Saturday, December 19, 2015

Hacking Linux with the back space key?

Yesterday, I heard news that "anyone can hack into any Linux system just by pressing the backspace key!!!"  Of course I was skeptical, but weirder bugs certainly have happened before.  I was intrigued to check this one out since I figured it could be useful in a future penetration test.

At Rendition Infosec, we like to advise clients about realistic risk.  Is CVE-2015-8370 something you should drop everything to fix?  The bug is interesting and probably breaks security models for many high security environments.  But the first important thing to note is that it only matters if the attacker has physical access to your Linux machine of interest.

In order for an attacker to exploit CVE-2015-8370, they must not only have physical access, but they must also reboot the machine.  Will you notice your machine being rebooted?  You should.  Will there be logs of the user exploiting the vulnerability?  Unfortunately, no.  The vulnerability occurs before they system logging function (syslog) is available during boot.  But the attacker doesn't just need to reboot - they have to take the system into a recovery mode and install malware.

All of this takes time.  The researchers who found the vulnerability show a proof of concept that demonstrates this attack, but I take serious issue with the suggestion that APT attackers will somehow gain physical access to exploit this vulnerability (or that they even need to).  So it's not just a reboot you have to miss, but an installation that will likely add at least a minute (possibly several) to your boot time.

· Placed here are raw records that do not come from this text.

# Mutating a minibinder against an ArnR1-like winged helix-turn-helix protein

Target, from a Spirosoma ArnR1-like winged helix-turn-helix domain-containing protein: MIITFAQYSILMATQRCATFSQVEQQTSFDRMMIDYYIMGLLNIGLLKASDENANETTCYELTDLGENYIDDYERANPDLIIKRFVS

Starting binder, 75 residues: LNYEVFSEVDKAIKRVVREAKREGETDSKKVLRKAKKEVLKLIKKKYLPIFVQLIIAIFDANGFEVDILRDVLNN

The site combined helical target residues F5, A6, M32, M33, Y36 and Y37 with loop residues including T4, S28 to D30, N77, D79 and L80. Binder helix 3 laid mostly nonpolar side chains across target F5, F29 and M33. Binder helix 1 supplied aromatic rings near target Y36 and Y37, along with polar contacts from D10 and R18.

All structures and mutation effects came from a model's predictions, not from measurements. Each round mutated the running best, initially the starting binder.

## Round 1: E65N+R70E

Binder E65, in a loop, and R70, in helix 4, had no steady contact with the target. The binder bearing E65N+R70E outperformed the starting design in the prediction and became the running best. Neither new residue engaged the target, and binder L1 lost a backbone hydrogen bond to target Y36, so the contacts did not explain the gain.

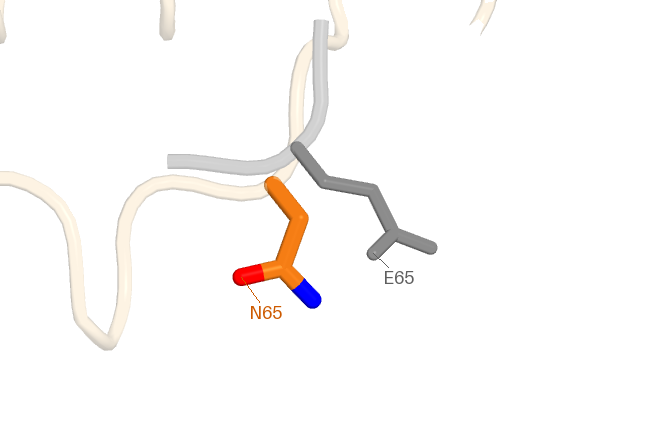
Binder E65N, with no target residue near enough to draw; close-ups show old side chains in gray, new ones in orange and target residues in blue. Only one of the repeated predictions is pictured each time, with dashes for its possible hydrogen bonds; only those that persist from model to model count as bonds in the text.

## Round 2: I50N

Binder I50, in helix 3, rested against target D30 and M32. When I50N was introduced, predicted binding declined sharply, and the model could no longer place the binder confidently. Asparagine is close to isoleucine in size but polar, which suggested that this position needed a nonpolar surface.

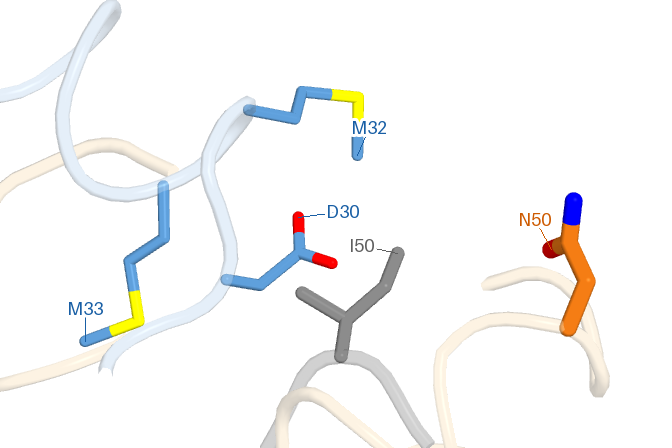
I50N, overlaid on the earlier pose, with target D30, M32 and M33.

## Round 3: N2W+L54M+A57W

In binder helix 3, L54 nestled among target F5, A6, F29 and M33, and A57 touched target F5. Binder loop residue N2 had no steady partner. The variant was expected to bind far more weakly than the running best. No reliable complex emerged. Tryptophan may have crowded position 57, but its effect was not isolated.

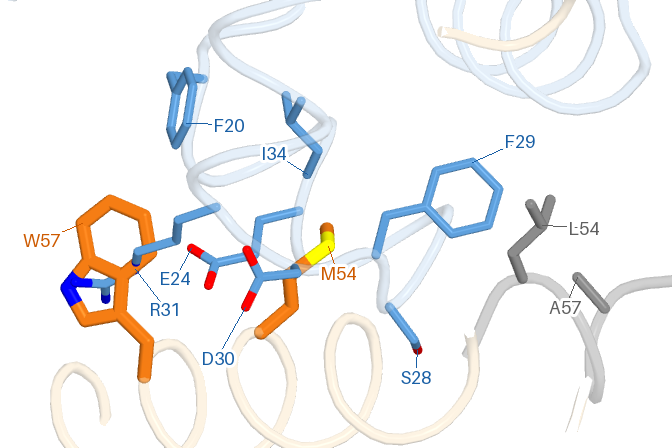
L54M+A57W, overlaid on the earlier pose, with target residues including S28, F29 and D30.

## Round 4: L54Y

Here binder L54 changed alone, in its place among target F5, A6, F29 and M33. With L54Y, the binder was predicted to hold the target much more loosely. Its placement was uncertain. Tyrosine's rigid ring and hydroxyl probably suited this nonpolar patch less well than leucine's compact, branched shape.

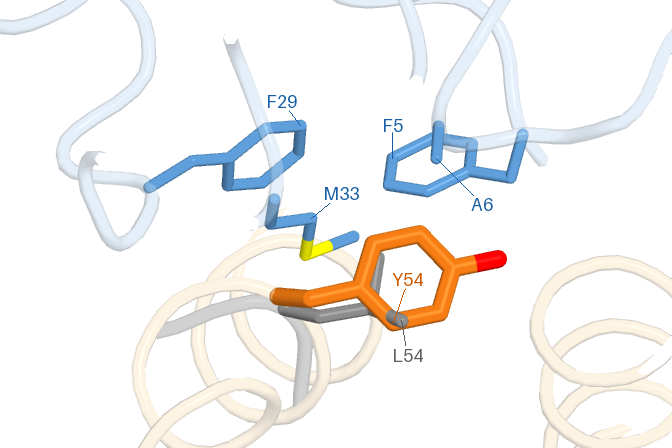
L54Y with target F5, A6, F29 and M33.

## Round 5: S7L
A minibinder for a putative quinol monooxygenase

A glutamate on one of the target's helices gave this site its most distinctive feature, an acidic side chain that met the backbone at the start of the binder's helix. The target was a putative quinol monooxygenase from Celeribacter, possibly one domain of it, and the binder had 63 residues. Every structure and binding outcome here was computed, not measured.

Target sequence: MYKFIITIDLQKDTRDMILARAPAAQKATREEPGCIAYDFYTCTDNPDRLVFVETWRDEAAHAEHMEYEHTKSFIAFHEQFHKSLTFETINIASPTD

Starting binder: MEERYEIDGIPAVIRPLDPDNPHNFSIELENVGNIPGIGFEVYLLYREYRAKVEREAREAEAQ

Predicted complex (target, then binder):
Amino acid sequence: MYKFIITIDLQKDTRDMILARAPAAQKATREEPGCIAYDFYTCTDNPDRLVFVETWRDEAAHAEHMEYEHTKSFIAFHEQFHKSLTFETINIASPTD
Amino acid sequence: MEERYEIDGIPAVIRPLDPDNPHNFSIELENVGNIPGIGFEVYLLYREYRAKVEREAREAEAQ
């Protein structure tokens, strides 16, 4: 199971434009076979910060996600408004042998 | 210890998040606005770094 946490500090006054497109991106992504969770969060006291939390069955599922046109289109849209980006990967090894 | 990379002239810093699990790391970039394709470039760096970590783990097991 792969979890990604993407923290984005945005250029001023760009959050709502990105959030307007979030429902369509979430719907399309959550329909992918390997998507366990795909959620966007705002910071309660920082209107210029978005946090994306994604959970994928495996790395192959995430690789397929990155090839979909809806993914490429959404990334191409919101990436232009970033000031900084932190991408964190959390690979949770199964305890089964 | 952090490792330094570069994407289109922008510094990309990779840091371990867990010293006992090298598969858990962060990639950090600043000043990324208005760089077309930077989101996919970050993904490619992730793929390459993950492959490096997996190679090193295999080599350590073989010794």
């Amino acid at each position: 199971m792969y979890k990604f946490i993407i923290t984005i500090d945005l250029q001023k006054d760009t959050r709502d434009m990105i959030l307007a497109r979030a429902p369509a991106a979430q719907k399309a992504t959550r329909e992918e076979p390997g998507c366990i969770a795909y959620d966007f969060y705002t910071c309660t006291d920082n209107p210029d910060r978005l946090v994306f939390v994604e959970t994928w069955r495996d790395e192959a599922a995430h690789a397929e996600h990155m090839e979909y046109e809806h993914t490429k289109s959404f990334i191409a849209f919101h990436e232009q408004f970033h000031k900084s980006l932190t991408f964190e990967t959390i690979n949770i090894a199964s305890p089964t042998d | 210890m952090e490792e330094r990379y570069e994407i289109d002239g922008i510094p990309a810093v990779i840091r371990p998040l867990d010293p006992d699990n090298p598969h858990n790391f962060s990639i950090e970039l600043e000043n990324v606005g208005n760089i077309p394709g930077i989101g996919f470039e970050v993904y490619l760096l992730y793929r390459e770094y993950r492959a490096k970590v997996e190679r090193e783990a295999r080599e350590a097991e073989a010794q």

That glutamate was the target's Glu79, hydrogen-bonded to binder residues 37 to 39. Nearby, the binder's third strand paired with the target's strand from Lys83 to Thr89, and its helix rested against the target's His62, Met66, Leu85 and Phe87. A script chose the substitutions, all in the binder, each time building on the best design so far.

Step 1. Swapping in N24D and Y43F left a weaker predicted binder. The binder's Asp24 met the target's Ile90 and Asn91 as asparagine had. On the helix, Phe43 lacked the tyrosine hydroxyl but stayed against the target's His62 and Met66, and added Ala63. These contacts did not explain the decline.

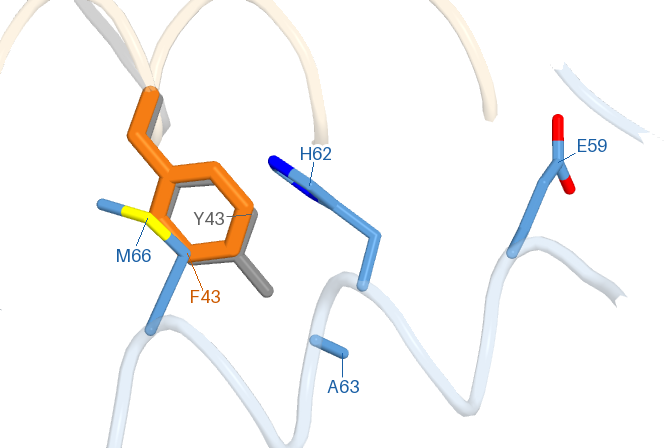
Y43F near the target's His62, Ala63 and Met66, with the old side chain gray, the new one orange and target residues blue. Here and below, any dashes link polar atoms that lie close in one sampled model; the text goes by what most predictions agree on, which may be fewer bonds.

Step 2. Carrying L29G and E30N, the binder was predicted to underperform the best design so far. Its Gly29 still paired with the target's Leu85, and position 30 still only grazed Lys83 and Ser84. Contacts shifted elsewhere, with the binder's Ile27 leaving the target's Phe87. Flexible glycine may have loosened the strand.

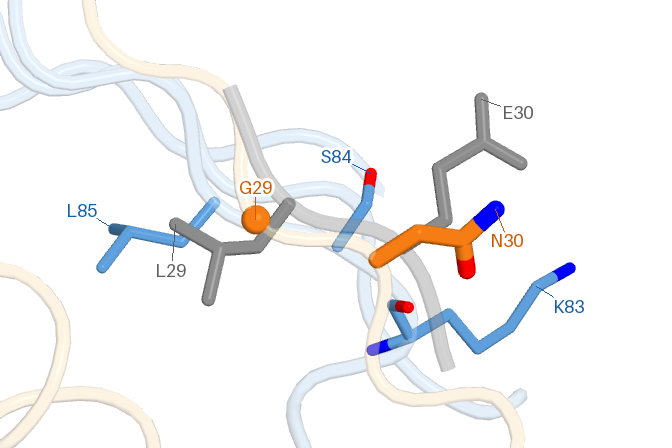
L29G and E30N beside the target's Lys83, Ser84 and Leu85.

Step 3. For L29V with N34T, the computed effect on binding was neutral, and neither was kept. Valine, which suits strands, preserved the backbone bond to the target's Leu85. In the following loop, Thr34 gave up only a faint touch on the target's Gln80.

But before you run for the hills and drop everything to patch this, note that this vulnerability only helps the attacker bypass the boot loader password.  If you don't have a BIOS/EFI password protecting your boot sequence, this doesn't matter.  If you don't have a password on the boot loader (GRUB), this doesn't matter.  Most organizations we work with at Rendition Infosec don't have BIOS passwords or boot loader passwords on their Linux machines (most of which are servers in restricted access areas).  This isn't to say that we don't recommend it.  But these are required before you even need to think about this vulnerability.  In other words, the attacker can ALREADY do everything in the POC if you don't implement BIOS/EFI and boot loader passwords.

But let's call a spade a spade - if your server reboots and the SOC and ops teams don't notice it, someone probably needs a resume update, don't they?